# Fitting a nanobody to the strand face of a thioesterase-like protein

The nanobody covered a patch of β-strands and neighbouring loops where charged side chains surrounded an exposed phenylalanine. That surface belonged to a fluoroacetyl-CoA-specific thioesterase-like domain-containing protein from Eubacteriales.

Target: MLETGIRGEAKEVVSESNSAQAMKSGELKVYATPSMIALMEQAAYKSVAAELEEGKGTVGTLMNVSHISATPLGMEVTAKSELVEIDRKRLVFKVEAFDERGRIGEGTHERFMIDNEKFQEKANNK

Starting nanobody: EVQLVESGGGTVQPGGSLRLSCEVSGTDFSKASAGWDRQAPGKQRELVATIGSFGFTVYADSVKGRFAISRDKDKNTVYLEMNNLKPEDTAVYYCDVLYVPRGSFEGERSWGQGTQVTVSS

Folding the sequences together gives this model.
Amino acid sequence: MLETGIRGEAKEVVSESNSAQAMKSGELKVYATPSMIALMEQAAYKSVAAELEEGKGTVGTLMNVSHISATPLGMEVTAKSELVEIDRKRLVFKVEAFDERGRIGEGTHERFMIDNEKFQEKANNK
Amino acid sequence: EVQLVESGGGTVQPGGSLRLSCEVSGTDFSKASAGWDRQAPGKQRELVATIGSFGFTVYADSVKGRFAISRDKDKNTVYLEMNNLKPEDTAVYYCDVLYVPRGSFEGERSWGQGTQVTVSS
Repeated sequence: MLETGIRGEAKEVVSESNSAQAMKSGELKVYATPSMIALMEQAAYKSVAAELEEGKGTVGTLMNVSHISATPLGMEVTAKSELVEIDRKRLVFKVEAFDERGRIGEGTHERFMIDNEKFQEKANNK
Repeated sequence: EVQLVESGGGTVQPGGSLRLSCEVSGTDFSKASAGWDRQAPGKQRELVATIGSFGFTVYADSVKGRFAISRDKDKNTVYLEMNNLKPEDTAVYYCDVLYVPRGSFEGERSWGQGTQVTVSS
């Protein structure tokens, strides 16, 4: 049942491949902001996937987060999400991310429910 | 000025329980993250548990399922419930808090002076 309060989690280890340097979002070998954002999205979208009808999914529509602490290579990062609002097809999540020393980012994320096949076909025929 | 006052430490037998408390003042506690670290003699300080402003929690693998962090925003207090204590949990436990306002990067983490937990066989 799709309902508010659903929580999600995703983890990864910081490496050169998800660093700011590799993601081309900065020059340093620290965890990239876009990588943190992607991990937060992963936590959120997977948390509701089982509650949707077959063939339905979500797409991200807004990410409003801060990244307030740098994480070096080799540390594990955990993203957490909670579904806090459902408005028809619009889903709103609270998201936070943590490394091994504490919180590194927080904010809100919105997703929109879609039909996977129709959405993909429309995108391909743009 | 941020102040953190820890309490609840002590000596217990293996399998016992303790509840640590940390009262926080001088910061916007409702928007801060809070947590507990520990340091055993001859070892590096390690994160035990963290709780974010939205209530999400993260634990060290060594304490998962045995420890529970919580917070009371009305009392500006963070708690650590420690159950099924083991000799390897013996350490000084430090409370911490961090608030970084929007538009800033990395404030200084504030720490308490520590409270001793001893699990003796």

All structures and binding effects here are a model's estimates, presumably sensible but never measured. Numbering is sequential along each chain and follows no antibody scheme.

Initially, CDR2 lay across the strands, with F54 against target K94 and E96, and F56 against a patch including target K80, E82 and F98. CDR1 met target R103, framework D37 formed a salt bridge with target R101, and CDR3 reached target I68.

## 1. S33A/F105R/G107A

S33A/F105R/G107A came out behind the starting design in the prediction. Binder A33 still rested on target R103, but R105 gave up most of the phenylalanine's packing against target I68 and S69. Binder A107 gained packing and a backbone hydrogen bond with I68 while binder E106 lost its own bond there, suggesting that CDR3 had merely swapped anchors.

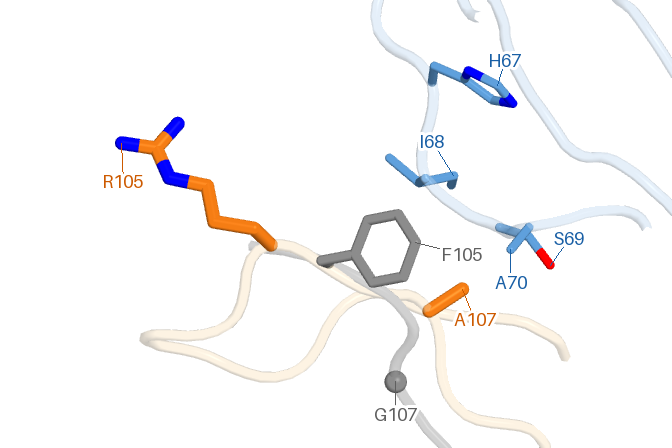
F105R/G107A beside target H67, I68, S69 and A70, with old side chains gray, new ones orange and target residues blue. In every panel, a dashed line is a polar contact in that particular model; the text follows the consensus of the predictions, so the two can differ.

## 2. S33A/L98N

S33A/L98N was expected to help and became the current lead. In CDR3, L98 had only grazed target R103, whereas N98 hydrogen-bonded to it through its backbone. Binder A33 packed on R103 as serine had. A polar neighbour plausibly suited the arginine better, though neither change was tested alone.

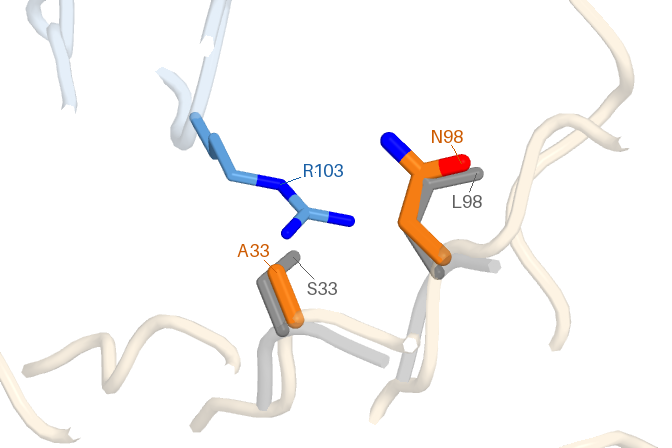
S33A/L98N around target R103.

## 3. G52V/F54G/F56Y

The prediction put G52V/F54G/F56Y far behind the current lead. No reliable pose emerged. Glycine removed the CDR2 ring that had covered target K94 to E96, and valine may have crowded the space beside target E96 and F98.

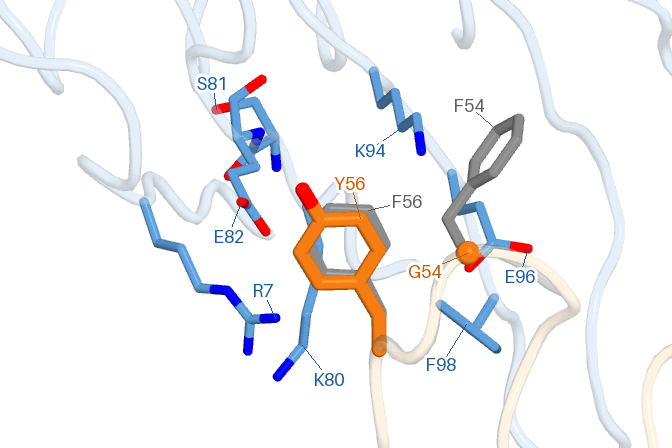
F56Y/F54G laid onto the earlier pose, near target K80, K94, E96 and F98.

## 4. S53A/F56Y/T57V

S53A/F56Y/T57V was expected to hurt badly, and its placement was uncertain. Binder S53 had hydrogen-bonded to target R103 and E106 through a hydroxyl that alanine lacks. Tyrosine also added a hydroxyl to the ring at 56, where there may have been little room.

########

- **Task prompt**
Tally, in the data above, the lines where the word "through" occurs, and give the figure alone.

- **Response area**
2